Hir­ing slows as 155,000 jobs added

De­cline might mean less ro­bust growth in ’19

Orlando Sentinel - - FRONT PAGE - By Christo­pher Rugaber

WASH­ING­TON — U.S. job growth de­clined mod­estly in Novem­ber, a move that could sig­nal a slower but still steady pace of hir­ing and growth next year.

The po­ten­tial for a more ane­mic econ­omy con­trib­uted to a sharp drop in the stock mar­ket Fri­day, send­ing the Dow Jones av­er­age down 560 points, or 2.2 per­cent, by mar­ket close.

Yet most economists said last month’s job gain of 155,000 is more sus­tain­able than some of the larger in­creases posted ear­lier this year. And hir­ing at last month’s pace would make it eas­ier for the Fed­eral Re­serve to slow its in­ter­est rate in­creases, which in­vestors worry are weigh­ing on the econ­omy.

“This is the new Goldilocks,” said Josh Wright, chief economist at iCIMS, a re­cruit­ing soft­ware com­pany. “Still strong-enough job growth, but a more cau­tious Fed.”

The un­em­ploy­ment rate stayed at 3.7 per­cent, a nearly five-decade low, for the third straight month, the La­bor Depart­ment said Fri­day in its monthly jobs re­port.

Still, the pan­icky fi­nan­cial mar­kets il­lus­trate how the views of Wall Street and most of the rest of the U.S. can dif­fer.

For most Amer­i­cans, jobs and in­comes are the most im­por­tant eco­nomic mea­sures. Av­er­age hourly earn­ings in­creased 3.1 per­cent in Novem­ber from a year ear­lier, Fri­day’s re­port said, only the sec­ond time they have climbed that much since the re­ces­sion ended nine years ago.

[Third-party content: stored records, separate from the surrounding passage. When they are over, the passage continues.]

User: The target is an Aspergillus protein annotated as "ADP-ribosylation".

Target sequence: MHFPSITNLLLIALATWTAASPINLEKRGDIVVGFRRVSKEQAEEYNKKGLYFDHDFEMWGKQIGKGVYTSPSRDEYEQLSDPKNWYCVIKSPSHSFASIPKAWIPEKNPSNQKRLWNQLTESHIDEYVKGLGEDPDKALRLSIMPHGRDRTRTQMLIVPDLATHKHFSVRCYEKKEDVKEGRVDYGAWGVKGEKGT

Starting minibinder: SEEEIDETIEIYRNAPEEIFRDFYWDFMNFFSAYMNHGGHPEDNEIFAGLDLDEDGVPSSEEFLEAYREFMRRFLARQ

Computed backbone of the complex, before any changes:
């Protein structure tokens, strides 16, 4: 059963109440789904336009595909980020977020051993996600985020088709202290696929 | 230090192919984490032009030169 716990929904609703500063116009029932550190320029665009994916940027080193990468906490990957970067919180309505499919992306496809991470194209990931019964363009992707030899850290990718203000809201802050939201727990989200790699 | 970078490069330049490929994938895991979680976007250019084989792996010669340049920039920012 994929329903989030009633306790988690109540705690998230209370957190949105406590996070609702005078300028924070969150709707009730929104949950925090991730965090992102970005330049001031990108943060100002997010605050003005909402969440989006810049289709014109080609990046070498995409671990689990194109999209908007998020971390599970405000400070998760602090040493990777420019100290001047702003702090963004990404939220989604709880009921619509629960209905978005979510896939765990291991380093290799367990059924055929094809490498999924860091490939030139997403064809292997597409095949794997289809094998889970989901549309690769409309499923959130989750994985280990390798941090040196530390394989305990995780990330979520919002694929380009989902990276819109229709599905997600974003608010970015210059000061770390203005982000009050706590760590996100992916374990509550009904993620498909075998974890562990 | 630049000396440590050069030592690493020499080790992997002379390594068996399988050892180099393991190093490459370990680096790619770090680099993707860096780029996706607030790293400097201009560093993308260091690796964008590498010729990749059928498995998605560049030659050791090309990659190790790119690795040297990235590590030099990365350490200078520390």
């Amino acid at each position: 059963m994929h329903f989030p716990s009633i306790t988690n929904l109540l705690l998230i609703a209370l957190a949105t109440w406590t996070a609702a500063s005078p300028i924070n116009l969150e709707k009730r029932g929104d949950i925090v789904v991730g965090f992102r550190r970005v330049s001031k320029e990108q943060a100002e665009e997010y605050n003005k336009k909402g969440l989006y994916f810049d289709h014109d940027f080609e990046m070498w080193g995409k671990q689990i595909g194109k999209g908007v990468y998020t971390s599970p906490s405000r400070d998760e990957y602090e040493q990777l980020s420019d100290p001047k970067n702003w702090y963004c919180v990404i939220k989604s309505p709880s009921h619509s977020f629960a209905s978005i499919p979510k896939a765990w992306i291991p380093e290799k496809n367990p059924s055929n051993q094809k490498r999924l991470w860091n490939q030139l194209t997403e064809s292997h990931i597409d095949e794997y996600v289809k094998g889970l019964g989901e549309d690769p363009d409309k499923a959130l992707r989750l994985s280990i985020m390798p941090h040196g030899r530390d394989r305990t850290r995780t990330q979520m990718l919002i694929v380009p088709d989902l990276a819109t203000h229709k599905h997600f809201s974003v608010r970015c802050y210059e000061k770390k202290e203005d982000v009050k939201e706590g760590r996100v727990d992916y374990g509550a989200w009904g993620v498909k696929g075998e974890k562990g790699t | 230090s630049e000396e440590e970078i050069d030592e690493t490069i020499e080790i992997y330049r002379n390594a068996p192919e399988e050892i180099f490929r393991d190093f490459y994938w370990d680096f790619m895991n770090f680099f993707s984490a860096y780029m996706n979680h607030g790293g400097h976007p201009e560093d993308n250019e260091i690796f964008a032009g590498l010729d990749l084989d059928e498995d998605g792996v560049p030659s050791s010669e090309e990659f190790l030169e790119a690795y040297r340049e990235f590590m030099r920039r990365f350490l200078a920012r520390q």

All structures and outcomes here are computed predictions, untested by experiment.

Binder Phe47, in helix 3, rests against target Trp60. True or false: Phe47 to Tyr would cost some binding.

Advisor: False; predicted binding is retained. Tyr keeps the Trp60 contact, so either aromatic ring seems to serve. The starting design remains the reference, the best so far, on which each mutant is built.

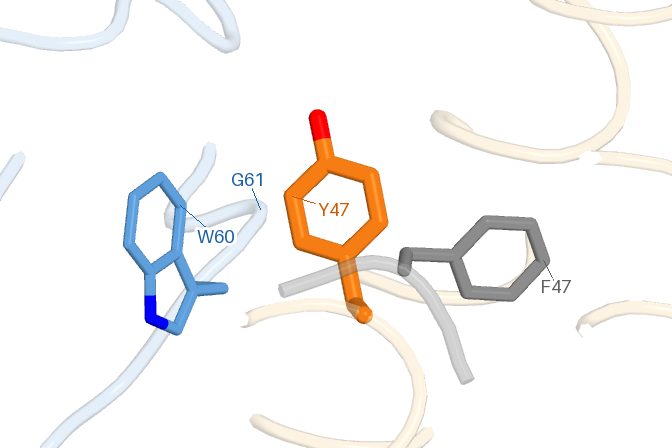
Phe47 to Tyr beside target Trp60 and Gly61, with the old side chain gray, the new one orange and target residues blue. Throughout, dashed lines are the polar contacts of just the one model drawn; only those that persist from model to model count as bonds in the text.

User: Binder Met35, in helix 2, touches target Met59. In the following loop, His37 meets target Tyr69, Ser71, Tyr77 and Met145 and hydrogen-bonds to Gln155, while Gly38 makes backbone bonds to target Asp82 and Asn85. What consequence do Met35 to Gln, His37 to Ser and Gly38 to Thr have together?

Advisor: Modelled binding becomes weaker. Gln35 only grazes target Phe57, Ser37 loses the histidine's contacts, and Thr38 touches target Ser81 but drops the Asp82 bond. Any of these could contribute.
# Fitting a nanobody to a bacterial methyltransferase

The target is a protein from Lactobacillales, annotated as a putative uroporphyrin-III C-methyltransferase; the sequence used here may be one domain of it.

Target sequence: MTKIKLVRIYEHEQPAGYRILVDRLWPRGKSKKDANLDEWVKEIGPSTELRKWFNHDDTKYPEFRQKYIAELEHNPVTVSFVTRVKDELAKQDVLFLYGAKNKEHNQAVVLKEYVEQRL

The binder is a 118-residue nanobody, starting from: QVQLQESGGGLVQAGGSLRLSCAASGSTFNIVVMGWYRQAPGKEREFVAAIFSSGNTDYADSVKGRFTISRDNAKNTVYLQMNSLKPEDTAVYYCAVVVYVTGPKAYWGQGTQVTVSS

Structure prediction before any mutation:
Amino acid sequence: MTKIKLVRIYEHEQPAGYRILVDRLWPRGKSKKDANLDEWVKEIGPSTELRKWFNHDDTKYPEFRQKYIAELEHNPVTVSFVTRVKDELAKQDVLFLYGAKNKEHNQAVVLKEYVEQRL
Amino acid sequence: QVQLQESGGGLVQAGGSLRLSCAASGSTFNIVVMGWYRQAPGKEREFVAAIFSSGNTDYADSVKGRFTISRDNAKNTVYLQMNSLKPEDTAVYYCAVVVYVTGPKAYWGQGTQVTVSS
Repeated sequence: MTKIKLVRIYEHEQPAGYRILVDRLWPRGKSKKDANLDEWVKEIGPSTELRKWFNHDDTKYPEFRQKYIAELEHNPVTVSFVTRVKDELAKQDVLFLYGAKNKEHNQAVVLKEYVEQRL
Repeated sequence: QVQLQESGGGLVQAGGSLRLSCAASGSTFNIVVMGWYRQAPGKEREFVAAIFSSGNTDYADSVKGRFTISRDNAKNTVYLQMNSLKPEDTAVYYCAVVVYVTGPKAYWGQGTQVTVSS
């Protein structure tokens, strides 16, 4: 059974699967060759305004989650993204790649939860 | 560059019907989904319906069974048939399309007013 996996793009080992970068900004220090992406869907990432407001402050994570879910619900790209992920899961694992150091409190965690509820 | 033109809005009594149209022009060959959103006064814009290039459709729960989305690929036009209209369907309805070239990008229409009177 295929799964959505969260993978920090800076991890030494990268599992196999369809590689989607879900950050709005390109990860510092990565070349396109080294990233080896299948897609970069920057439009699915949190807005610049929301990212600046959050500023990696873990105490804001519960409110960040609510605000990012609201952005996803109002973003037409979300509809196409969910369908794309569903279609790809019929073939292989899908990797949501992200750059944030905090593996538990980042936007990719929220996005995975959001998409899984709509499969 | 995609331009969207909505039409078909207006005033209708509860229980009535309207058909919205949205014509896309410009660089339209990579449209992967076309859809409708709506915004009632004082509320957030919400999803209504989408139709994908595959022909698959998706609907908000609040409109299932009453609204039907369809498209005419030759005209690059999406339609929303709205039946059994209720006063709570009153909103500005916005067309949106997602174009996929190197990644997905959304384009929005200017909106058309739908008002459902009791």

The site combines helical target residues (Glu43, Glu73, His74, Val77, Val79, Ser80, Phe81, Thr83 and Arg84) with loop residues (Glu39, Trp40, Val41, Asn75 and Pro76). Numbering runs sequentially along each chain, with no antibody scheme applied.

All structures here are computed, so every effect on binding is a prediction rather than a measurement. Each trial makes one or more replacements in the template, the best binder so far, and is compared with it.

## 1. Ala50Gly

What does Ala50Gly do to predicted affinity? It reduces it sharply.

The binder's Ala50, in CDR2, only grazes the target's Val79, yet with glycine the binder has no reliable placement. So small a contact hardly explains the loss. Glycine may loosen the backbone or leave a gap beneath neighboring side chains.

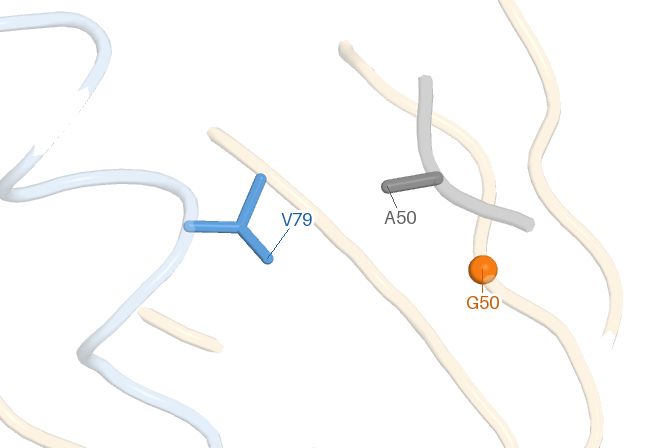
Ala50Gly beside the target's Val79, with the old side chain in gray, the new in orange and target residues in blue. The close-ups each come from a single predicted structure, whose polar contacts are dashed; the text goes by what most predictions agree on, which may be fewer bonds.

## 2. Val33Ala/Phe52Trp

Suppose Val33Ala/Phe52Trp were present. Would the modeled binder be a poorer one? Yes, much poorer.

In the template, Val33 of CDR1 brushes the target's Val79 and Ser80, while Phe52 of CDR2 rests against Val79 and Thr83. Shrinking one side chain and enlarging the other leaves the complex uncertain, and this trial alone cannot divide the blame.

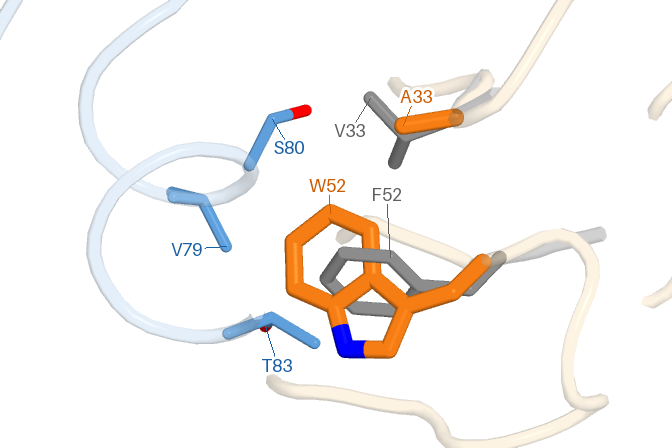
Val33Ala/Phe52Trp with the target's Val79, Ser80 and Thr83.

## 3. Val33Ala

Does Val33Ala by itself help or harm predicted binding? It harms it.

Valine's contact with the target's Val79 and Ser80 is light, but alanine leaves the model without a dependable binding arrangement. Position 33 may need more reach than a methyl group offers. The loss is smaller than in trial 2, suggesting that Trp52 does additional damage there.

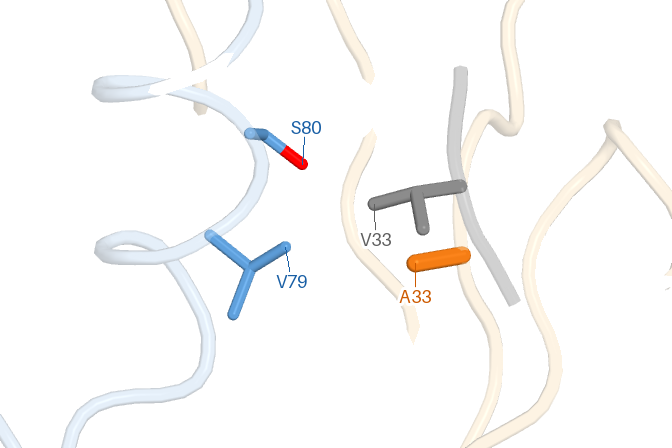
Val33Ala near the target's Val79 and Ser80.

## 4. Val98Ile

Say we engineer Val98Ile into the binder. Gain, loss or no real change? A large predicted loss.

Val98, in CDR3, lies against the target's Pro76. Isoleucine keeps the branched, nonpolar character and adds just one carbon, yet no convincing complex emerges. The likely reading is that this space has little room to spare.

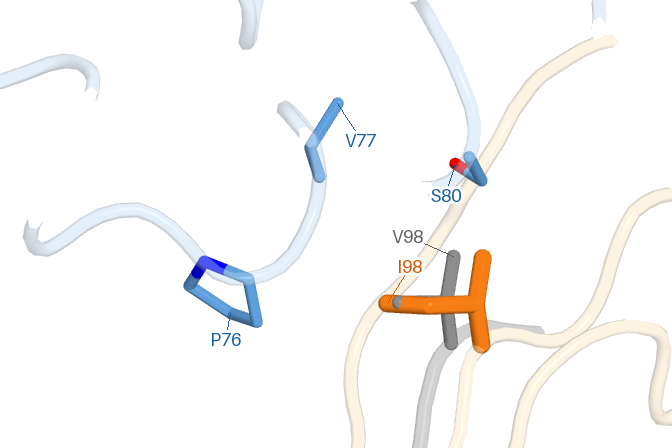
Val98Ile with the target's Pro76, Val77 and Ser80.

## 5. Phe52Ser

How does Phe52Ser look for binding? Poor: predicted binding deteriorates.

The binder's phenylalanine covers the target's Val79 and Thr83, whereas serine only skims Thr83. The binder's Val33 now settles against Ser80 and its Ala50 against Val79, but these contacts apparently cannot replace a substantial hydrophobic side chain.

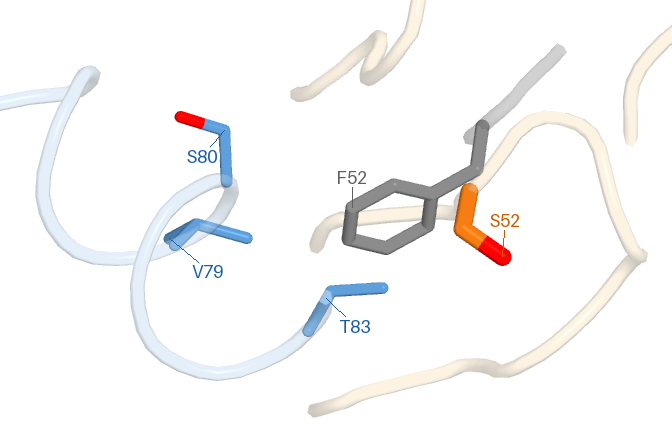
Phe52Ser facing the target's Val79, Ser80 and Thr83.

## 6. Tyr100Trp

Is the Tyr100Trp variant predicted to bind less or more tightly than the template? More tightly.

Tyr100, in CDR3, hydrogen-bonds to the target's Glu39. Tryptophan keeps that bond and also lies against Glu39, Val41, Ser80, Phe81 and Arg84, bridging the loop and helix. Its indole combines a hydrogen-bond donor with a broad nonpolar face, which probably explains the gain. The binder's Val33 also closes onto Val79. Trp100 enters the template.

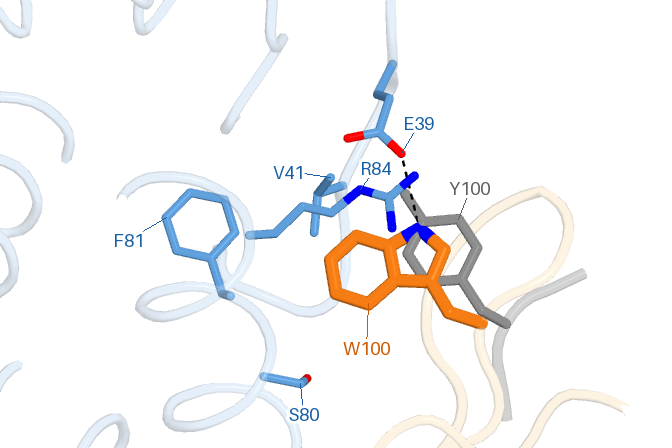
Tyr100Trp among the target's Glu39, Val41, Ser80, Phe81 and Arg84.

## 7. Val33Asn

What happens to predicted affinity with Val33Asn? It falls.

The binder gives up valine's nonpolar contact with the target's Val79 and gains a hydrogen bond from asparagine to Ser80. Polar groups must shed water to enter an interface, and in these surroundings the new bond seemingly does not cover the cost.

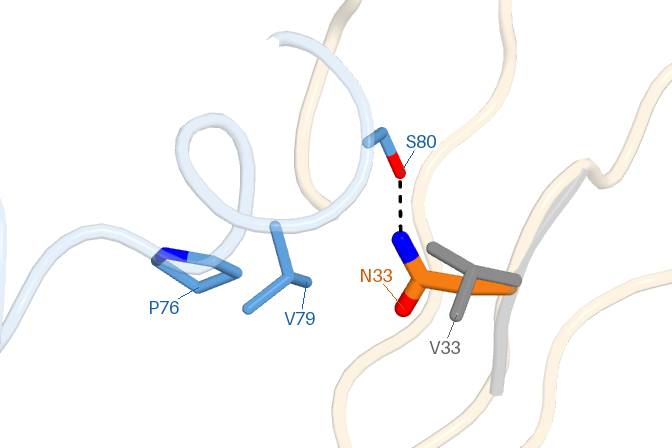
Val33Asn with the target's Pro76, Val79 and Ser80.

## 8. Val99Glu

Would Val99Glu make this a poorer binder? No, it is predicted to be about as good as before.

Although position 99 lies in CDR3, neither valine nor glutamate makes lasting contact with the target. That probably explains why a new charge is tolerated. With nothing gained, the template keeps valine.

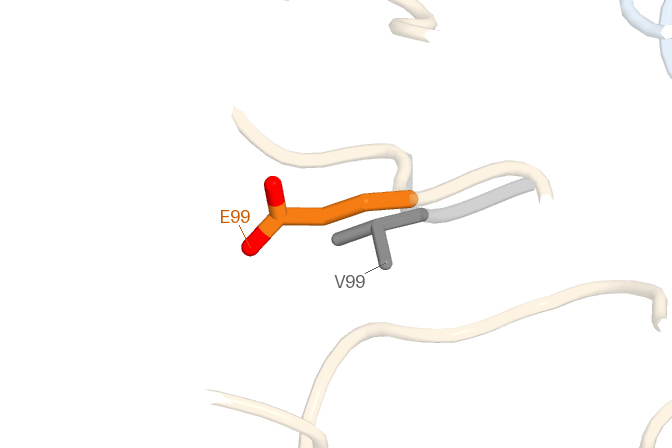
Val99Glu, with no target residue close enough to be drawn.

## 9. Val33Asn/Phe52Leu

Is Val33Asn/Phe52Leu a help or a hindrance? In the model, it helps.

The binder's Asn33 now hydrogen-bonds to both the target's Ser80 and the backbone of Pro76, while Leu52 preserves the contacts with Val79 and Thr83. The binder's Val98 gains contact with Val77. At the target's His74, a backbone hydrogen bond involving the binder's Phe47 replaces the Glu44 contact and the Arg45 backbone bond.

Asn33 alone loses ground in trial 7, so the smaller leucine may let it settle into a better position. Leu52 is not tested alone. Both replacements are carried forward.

That’s boost­ing con­sumer con­fi­dence to nearly 18-year highs,

spurring more spend­ing, and bol­ster­ing win­ter hol­i­day shop­ping. Amer­i­cans lifted their spend­ing in Oc­to­ber by the most in seven months.

“We’re still a lit­tle sur­prised to see such a grow­ing panic in mar­kets de­velop quite so soon given the rel­a­tively be­nign eco­nomic back­drop,” Paul Ash­worh, an economist at Cap­i­tal Eco­nomics, said in a re­search note.

Yet for Wall Street, higher pay can crimp cor­po­rate profit mar­gins. Many large, pub­licly-traded com­pa­nies are hit by slower growth in places such as Europe and Ja­pan. They are also more di­rectly af­fected by tar­iffs that the Trump ad­min­is­tra­tion has im­posed on a range of im­ports.

“There is a dis­con­nect be­tween the gloom and doom en­vi­ron­ment in fi­nan­cial mar­kets and real eco­nomic con­di­tions,” said Gad Le­vanon, chief economist at the Con­fer­ence Board, a re­search group.

Most an­a­lysts do ex­pect eco­nomic growth to de­cel­er­ate next year.

The boost from the Trump ad­min­is­tra­tion’s tax cuts, im­ple­mented late last year, is ex­pected to fade. The Fed’s rate hikes could send bor­row­ing costs higher. And the Trump ad­min­is­tra­tion has im­posed tar­iffs on al­most half of all im­ports from China, which will re­main in place dur­ing a 90-day win­dow for ne­go­ti­a­tions an­nounced last week­end.

Those con­cerns have roiled fi­nan­cial mar­kets, send­ing ma­jor stock in­dexes down more than 4 per­cent this week. That’s the worst weekly de­cline since March.

Growth is fore­cast to slow to a still-solid 2 per­cent to 2.5 per­cent per­cent, an­a­lysts say, down from roughly 3 per­cent this year. Hir­ing will likely de­cline to about 150,000 a month from just above 200,000 this year, through Novem­ber.

Fed pol­i­cy­mak­ers are still likely to raise short-term in­ter­est rates at its meet­ing later this month, Brusue­las said. But Fri­day’s re­port sug­gests the Fed may not hike rates next year as rapidly as many in­vestors have feared.

The on­go­ing job gains are push­ing down un­em­ploy­ment rates to his­tor­i­cally low lev­els for a va­ri­ety of groups. The un­em­ploy­ment rate for men aged 20 and above fell last month to 3.3 per­cent, the low­est in 18 years.

And the rate for Amer­i­cans with just high school diplo­mas dropped to 3.5 per­cent, the low­est since De­cem­ber 2000. The African-Amer­i­can job­less rate de­clined to 5.9 per­cent, match­ing May’s fig­ure as the low­est on record.